7. Dat bij een ander ministerie een medewerker van het Kabinet van de betrokken Minister door die Minister bij zijn aanstelling in 2014 een persoonlijke toelage is toegekend, zoals appelanten hebben gesteld, biedt geen aanknopingspunten voor het oordeel dat geïntimeerde de intrekkingsbesluiten in strijd met het gelijkheidsbeginsel zou hebben genomen. Reeds omdat het een ander ministerie betrof, betreft het geen vergelijkbaar geval.
8. De slotsom is hier dat de intrekkingsbesluiten in stand kunnen blijven en het bezwaar daartegen alsnog ongegrond moet worden verklaard.

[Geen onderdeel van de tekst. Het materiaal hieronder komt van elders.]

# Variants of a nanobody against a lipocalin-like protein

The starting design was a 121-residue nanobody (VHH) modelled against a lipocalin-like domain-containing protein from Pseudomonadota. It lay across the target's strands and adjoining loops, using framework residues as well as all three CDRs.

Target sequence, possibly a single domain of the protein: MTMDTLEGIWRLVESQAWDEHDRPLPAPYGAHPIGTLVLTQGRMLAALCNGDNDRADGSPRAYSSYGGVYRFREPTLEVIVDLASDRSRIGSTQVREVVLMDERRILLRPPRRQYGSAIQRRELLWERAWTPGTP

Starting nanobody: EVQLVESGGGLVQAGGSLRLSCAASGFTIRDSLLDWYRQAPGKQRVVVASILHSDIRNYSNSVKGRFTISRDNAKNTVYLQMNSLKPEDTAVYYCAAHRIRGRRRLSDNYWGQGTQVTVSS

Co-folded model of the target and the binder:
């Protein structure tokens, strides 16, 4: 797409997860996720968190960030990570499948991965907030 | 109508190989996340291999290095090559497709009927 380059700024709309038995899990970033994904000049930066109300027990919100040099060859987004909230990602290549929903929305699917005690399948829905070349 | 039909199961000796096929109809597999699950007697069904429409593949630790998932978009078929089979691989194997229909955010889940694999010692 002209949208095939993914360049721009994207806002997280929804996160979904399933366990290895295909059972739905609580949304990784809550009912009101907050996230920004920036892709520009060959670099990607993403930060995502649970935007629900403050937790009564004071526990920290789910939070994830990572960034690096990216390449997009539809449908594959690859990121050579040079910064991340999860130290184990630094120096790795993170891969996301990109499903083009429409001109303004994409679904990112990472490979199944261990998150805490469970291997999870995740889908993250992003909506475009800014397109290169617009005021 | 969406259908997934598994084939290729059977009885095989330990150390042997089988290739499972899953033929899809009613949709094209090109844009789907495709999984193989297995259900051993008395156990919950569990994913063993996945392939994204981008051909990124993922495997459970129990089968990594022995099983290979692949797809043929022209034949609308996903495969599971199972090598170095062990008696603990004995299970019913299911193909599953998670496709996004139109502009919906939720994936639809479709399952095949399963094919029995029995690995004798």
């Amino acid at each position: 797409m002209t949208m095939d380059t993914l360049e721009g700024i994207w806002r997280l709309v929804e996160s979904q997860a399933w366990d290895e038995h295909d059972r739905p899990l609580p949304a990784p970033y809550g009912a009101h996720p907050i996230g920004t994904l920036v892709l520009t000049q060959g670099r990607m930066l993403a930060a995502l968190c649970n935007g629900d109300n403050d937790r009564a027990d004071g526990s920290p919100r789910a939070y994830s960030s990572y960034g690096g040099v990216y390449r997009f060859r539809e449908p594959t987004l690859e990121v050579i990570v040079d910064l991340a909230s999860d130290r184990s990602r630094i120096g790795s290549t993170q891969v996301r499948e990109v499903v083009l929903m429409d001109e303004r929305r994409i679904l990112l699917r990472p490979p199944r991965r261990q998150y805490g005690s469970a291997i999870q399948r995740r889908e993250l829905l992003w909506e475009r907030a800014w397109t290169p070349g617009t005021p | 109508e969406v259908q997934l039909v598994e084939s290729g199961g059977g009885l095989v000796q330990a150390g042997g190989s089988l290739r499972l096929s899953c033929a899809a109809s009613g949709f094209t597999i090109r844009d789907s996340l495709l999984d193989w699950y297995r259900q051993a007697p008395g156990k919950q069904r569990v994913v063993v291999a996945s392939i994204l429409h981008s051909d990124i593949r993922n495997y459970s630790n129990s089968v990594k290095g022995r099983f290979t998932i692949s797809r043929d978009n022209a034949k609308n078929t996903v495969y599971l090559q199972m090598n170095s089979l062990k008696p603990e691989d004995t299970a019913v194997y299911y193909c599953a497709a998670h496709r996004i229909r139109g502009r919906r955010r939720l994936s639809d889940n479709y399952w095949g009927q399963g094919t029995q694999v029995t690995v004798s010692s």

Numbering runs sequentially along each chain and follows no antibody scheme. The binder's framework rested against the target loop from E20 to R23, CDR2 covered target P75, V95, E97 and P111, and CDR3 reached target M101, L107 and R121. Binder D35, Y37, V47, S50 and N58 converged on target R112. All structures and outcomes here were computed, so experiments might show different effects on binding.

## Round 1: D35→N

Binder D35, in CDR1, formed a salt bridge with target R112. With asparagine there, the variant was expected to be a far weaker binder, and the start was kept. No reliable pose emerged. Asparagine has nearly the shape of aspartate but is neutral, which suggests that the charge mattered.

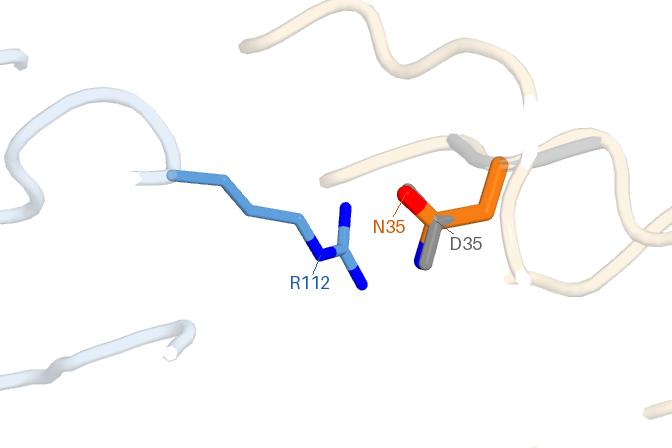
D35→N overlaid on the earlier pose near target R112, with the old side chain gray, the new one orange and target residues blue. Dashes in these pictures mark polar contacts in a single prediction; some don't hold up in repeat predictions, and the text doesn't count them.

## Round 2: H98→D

9. De Raad ziet aanleiding om het land Curaçao te veroordelen in de gezamenlijke proceskosten van appellante ter zaken van hun appel als na te melden. Er bestaat geen grond om appellanten voor twee instanties proceskosten toe te kennen, omdat zij uiteindelijk materieel in het ongelijk worden gesteld.